> Problem requirements
Every record that follows must be duplicated exactly, with images left out.

> Working data
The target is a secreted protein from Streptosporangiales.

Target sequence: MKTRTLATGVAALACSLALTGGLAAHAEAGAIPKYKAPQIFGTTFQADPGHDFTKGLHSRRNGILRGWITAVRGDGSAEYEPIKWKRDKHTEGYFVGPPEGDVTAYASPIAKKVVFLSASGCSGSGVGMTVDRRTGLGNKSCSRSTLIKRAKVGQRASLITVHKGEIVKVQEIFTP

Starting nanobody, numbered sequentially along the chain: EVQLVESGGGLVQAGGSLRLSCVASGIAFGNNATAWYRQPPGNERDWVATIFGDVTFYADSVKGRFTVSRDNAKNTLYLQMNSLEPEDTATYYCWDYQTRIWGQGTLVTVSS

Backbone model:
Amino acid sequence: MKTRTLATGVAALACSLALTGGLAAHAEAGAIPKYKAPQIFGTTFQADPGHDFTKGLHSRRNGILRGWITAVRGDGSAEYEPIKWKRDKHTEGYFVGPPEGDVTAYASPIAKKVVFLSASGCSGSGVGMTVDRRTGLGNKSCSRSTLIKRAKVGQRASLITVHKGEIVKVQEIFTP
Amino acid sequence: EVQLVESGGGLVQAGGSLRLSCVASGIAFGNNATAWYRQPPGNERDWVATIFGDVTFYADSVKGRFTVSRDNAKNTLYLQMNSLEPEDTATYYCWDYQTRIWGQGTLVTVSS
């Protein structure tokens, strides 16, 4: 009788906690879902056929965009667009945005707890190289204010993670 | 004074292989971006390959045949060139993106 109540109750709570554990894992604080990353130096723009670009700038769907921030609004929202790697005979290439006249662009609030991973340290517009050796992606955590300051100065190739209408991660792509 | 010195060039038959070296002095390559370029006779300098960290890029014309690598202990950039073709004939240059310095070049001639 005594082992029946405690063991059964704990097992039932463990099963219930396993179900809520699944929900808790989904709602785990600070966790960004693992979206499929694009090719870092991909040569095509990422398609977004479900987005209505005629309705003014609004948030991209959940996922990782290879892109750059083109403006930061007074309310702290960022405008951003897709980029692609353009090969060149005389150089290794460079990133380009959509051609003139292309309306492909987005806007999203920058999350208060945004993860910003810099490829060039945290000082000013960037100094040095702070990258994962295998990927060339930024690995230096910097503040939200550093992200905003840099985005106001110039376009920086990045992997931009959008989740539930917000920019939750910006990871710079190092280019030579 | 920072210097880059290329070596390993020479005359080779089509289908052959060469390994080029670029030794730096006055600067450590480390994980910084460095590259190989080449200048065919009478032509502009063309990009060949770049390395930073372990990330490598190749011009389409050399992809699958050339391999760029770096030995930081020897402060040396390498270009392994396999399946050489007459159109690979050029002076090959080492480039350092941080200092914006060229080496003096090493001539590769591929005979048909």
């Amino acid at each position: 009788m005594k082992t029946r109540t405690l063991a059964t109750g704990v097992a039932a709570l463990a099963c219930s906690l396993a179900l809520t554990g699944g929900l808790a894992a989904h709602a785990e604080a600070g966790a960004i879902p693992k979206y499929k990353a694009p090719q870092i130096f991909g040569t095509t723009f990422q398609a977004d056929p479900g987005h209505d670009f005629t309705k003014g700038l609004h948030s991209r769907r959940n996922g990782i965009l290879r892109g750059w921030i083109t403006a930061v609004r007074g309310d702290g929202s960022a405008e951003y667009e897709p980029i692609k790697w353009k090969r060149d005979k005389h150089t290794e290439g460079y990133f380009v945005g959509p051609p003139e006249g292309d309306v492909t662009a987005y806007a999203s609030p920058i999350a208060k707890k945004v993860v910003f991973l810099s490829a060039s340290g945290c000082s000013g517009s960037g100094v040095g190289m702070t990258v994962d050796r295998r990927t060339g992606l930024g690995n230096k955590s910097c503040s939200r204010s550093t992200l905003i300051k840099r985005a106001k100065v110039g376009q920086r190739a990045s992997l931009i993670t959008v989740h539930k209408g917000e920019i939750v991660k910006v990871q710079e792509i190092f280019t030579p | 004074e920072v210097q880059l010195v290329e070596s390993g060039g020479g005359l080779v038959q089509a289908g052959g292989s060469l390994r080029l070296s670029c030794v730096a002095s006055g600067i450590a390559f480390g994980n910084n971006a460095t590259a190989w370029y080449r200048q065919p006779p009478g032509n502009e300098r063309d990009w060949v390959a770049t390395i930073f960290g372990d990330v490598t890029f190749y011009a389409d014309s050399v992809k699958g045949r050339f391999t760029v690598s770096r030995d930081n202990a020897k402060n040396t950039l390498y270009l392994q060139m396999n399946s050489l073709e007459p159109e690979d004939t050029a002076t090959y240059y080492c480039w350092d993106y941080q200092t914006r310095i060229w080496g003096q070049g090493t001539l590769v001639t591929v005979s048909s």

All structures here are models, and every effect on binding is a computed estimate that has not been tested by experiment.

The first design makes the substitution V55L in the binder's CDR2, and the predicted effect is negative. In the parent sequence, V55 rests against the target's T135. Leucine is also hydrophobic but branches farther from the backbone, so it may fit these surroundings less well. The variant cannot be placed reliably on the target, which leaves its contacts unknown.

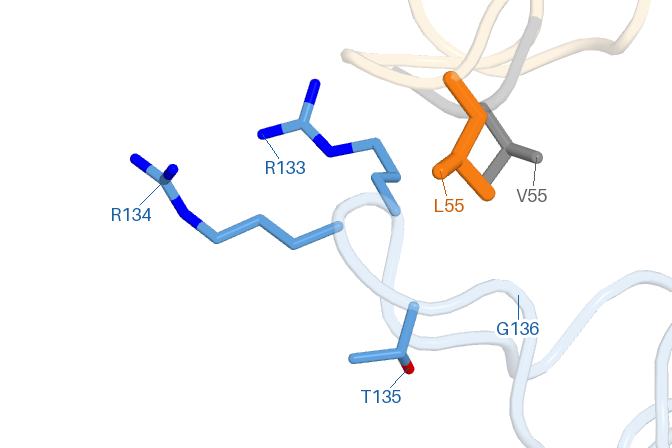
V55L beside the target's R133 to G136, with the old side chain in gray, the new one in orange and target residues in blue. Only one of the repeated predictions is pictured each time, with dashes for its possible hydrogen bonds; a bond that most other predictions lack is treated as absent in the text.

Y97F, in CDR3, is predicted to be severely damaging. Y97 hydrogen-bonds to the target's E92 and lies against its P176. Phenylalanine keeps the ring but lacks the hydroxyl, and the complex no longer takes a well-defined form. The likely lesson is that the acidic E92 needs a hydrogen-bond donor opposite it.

> Solution to the problem
The target is a secreted protein from Streptosporangiales.

Target sequence: MKTRTLATGVAALACSLALTGGLAAHAEAGAIPKYKAPQIFGTTFQADPGHDFTKGLHSRRNGILRGWITAVRGDGSAEYEPIKWKRDKHTEGYFVGPPEGDVTAYASPIAKKVVFLSASGCSGSGVGMTVDRRTGLGNKSCSRSTLIKRAKVGQRASLITVHKGEIVKVQEIFTP

Starting nanobody, numbered sequentially along the chain: EVQLVESGGGLVQAGGSLRLSCVASGIAFGNNATAWYRQPPGNERDWVATIFGDVTFYADSVKGRFTVSRDNAKNTLYLQMNSLEPEDTATYYCWDYQTRIWGQGTLVTVSS

Backbone model:
Amino acid sequence: MKTRTLATGVAALACSLALTGGLAAHAEAGAIPKYKAPQIFGTTFQADPGHDFTKGLHSRRNGILRGWITAVRGDGSAEYEPIKWKRDKHTEGYFVGPPEGDVTAYASPIAKKVVFLSASGCSGSGVGMTVDRRTGLGNKSCSRSTLIKRAKVGQRASLITVHKGEIVKVQEIFTP
Amino acid sequence: EVQLVESGGGLVQAGGSLRLSCVASGIAFGNNATAWYRQPPGNERDWVATIFGDVTFYADSVKGRFTVSRDNAKNTLYLQMNSLEPEDTATYYCWDYQTRIWGQGTLVTVSS
């Protein structure tokens, strides 16, 4: 009788906690879902056929965009667009945005707890190289204010993670 | 004074292989971006390959045949060139993106 109540109750709570554990894992604080990353130096723009670009700038769907921030609004929202790697005979290439006249662009609030991973340290517009050796992606955590300051100065190739209408991660792509 | 010195060039038959070296002095390559370029006779300098960290890029014309690598202990950039073709004939240059310095070049001639 005594082992029946405690063991059964704990097992039932463990099963219930396993179900809520699944929900808790989904709602785990600070966790960004693992979206499929694009090719870092991909040569095509990422398609977004479900987005209505005629309705003014609004948030991209959940996922990782290879892109750059083109403006930061007074309310702290960022405008951003897709980029692609353009090969060149005389150089290794460079990133380009959509051609003139292309309306492909987005806007999203920058999350208060945004993860910003810099490829060039945290000082000013960037100094040095702070990258994962295998990927060339930024690995230096910097503040939200550093992200905003840099985005106001110039376009920086990045992997931009959008989740539930917000920019939750910006990871710079190092280019030579 | 920072210097880059290329070596390993020479005359080779089509289908052959060469390994080029670029030794730096006055600067450590480390994980910084460095590259190989080449200048065919009478032509502009063309990009060949770049390395930073372990990330490598190749011009389409050399992809699958050339391999760029770096030995930081020897402060040396390498270009392994396999399946050489007459159109690979050029002076090959080492480039350092941080200092914006060229080496003096090493001539590769591929005979048909």
């Amino acid at each position: 009788m005594k082992t029946r109540t405690l063991a059964t109750g704990v097992a039932a709570l463990a099963c219930s906690l396993a179900l809520t554990g699944g929900l808790a894992a989904h709602a785990e604080a600070g966790a960004i879902p693992k979206y499929k990353a694009p090719q870092i130096f991909g040569t095509t723009f990422q398609a977004d056929p479900g987005h209505d670009f005629t309705k003014g700038l609004h948030s991209r769907r959940n996922g990782i965009l290879r892109g750059w921030i083109t403006a930061v609004r007074g309310d702290g929202s960022a405008e951003y667009e897709p980029i692609k790697w353009k090969r060149d005979k005389h150089t290794e290439g460079y990133f380009v945005g959509p051609p003139e006249g292309d309306v492909t662009a987005y806007a999203s609030p920058i999350a208060k707890k945004v993860v910003f991973l810099s490829a060039s340290g945290c000082s000013g517009s960037g100094v040095g190289m702070t990258v994962d050796r295998r990927t060339g992606l930024g690995n230096k955590s910097c503040s939200r204010s550093t992200l905003i300051k840099r985005a106001k100065v110039g376009q920086r190739a990045s992997l931009i993670t959008v989740h539930k209408g917000e920019i939750v991660k910006v990871q710079e792509i190092f280019t030579p | 004074e920072v210097q880059l010195v290329e070596s390993g060039g020479g005359l080779v038959q089509a289908g052959g292989s060469l390994r080029l070296s670029c030794v730096a002095s006055g600067i450590a390559f480390g994980n910084n971006a460095t590259a190989w370029y080449r200048q065919p006779p009478g032509n502009e300098r063309d990009w060949v390959a770049t390395i930073f960290g372990d990330v490598t890029f190749y011009a389409d014309s050399v992809k699958g045949r050339f391999t760029v690598s770096r030995d930081n202990a020897k402060n040396t950039l390498y270009l392994q060139m396999n399946s050489l073709e007459p159109e690979d004939t050029a002076t090959y240059y080492c480039w350092d993106y941080q200092t914006r310095i060229w080496g003096q070049g090493t001539l590769v001639t591929v005979s048909s």

All structures here are models, and every effect on binding is a computed estimate that has not been tested by experiment.

The first design makes the substitution V55L in the binder's CDR2, and the predicted effect is negative. In the parent sequence, V55 rests against the target's T135. Leucine is also hydrophobic but branches farther from the backbone, so it may fit these surroundings less well. The variant cannot be placed reliably on the target, which leaves its contacts unknown.

V55L beside the target's R133 to G136, with the old side chain in gray, the new one in orange and target residues in blue. Only one of the repeated predictions is pictured each time, with dashes for its possible hydrogen bonds; a bond that most other predictions lack is treated as absent in the text.

Y97F, in CDR3, is predicted to be severely damaging. Y97 hydrogen-bonds to the target's E92 and lies against its P176. Phenylalanine keeps the ring but lacks the hydroxyl, and the complex no longer takes a well-defined form. The likely lesson is that the acidic E92 needs a hydrogen-bond donor opposite it.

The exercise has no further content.